_Exercise goal:_ Reproduce, exactly and in full, only the lines below from the one containing "L102W laid onto" through the one containing "User: Can I".

Stored data entries
• • •
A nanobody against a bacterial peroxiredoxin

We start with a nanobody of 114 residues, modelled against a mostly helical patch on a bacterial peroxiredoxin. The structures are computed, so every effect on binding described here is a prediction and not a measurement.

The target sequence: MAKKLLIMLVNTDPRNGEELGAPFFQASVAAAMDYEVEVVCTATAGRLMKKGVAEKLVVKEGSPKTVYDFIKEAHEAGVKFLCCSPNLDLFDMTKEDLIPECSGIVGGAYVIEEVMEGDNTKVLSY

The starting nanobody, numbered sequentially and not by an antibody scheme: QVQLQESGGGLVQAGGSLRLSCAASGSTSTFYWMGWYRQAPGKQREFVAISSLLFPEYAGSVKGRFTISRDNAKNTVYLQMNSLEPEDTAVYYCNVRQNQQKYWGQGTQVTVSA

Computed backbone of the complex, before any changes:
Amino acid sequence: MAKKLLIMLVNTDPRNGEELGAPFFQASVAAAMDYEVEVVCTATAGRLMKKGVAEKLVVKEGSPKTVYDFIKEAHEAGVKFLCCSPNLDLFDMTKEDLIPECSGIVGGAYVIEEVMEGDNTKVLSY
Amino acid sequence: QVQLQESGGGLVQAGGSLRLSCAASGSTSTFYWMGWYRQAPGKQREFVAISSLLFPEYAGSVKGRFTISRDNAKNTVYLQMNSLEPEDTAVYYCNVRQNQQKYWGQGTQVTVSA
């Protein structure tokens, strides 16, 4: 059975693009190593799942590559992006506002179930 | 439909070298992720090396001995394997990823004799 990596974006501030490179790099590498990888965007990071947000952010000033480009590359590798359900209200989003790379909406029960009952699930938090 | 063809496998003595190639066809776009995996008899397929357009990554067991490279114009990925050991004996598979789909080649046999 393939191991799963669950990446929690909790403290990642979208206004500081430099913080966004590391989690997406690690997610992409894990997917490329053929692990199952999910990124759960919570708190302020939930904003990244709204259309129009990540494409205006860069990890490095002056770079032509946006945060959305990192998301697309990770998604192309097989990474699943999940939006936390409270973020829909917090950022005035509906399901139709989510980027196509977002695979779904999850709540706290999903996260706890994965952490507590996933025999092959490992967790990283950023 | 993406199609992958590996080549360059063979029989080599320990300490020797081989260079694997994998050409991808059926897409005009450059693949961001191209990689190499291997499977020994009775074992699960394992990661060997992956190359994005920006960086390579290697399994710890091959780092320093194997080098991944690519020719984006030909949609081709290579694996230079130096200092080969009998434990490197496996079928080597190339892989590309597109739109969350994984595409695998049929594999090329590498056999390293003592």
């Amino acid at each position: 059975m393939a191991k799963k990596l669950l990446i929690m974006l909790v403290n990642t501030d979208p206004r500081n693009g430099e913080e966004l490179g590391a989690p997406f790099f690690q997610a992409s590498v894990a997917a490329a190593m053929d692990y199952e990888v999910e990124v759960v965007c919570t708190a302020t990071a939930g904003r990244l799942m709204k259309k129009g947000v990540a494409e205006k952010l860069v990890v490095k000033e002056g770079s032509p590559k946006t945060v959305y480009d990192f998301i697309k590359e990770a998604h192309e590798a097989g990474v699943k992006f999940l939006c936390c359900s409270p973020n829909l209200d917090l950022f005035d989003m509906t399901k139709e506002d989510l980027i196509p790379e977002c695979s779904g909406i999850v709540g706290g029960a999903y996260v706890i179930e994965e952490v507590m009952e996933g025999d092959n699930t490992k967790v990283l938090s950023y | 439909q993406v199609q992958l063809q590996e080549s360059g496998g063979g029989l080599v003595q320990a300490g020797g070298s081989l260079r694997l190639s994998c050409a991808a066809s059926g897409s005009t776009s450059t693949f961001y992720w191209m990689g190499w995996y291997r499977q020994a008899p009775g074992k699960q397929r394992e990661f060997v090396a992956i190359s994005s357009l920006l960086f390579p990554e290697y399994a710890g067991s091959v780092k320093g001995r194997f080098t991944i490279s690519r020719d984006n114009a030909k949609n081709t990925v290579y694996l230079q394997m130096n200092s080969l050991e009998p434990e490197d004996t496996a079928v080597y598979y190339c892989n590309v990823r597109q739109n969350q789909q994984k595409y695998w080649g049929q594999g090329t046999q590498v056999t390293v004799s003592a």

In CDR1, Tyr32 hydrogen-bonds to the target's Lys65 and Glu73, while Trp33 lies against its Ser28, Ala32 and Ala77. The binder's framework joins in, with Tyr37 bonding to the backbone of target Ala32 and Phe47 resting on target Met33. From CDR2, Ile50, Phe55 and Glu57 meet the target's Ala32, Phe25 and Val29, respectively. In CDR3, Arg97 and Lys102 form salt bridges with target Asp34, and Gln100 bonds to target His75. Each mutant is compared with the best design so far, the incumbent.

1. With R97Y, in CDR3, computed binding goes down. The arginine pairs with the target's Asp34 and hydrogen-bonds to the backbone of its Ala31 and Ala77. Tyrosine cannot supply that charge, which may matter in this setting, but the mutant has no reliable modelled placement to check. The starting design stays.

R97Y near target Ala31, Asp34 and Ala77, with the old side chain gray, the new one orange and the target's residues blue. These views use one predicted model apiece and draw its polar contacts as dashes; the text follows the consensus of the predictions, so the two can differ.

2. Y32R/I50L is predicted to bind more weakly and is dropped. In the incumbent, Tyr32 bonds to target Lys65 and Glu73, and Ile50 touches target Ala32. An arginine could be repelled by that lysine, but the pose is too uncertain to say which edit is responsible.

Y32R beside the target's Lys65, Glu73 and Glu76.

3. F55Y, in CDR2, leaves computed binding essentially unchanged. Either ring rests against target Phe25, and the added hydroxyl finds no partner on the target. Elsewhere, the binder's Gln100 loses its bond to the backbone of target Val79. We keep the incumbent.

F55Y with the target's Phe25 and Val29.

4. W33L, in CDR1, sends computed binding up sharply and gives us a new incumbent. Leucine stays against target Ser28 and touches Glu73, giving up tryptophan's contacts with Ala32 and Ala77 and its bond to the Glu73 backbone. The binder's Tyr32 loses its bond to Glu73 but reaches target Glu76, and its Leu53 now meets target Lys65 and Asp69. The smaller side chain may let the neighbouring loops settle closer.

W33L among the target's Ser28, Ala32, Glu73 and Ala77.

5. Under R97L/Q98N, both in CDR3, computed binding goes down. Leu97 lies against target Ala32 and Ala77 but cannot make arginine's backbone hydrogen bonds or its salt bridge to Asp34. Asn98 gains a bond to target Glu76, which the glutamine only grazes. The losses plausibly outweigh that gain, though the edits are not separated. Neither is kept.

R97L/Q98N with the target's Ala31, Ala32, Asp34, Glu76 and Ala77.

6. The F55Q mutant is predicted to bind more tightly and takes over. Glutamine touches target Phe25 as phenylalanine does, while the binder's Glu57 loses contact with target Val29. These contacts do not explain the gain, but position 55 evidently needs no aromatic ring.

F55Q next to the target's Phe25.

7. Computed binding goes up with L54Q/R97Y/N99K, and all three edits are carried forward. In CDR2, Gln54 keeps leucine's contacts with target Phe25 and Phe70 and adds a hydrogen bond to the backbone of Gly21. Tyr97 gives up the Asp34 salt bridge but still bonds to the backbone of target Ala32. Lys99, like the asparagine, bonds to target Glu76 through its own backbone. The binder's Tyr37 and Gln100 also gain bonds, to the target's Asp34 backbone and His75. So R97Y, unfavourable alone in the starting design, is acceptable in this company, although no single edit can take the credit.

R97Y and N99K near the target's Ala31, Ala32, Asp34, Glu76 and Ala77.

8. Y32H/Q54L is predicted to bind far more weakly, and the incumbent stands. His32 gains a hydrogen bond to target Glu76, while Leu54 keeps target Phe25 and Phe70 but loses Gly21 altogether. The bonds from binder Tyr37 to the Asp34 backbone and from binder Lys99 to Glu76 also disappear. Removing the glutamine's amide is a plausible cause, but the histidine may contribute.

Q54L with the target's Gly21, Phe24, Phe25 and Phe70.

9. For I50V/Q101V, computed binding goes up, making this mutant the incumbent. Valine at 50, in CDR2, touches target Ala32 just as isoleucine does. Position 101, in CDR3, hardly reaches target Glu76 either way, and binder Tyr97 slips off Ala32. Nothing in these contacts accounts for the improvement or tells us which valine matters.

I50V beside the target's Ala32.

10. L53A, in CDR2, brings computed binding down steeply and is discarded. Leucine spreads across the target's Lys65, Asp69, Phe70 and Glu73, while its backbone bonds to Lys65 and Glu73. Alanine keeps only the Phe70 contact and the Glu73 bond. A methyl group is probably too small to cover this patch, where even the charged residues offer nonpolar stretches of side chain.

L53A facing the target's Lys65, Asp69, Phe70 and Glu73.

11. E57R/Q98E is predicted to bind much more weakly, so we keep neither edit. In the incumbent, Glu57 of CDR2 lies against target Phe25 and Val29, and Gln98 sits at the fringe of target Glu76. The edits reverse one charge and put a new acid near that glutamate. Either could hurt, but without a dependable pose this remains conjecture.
• • •
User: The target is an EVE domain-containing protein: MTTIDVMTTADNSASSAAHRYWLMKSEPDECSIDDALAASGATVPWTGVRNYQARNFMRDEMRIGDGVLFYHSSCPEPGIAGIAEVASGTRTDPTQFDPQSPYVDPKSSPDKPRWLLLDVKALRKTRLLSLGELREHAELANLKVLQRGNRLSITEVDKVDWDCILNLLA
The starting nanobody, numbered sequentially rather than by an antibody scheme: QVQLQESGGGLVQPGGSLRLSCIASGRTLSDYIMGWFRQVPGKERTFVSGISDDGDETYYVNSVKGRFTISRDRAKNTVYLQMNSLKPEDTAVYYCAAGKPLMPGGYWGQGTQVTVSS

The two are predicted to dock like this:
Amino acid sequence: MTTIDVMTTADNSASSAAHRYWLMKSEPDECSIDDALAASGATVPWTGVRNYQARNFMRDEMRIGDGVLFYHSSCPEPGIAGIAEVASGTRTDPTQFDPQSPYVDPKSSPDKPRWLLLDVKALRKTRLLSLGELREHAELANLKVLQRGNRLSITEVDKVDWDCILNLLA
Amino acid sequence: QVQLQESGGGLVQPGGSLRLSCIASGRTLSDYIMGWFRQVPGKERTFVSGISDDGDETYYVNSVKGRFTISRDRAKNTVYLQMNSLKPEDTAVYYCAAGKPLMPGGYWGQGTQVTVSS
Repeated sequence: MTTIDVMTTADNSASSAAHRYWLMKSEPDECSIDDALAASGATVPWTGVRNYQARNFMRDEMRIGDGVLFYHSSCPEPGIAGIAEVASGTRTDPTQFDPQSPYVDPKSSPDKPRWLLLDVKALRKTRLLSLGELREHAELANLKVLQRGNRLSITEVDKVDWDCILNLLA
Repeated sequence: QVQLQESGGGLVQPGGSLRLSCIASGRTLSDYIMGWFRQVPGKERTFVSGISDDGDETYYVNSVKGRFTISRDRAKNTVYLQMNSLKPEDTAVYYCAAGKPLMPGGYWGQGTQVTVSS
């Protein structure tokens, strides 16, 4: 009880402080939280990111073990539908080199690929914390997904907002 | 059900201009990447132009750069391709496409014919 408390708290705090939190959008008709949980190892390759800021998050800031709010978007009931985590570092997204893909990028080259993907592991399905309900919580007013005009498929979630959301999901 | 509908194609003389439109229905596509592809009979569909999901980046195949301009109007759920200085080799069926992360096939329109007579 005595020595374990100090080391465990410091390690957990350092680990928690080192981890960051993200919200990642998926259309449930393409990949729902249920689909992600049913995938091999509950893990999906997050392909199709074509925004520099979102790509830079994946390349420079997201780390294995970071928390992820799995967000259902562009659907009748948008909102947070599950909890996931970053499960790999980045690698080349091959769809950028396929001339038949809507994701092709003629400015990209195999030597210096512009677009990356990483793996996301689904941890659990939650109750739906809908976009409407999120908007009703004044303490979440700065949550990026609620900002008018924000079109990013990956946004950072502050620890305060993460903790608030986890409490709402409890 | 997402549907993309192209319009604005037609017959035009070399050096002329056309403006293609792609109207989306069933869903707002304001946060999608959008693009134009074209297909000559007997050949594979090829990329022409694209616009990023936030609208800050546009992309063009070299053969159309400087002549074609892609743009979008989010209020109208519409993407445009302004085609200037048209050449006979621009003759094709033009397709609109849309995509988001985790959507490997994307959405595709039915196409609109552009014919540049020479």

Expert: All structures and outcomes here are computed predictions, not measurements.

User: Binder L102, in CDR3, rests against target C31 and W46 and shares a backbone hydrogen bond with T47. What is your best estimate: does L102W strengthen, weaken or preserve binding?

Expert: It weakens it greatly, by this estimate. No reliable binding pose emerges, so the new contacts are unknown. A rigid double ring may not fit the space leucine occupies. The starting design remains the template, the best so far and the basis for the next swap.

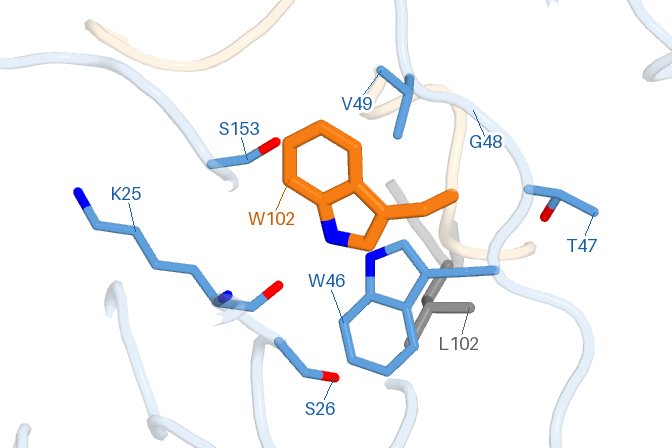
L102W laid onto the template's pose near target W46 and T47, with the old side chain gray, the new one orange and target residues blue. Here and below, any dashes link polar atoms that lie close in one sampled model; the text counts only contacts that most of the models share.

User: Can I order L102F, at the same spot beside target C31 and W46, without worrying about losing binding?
• • •
_Response box:_
L102W laid onto the template's pose near target W46 and T47, with the old side chain gray, the new one orange and target residues blue. Here and below, any dashes link polar atoms that lie close in one sampled model; the text counts only contacts that most of the models share.

User: Can I order L102F, at the same spot beside target C31 and W46, without worrying about losing binding?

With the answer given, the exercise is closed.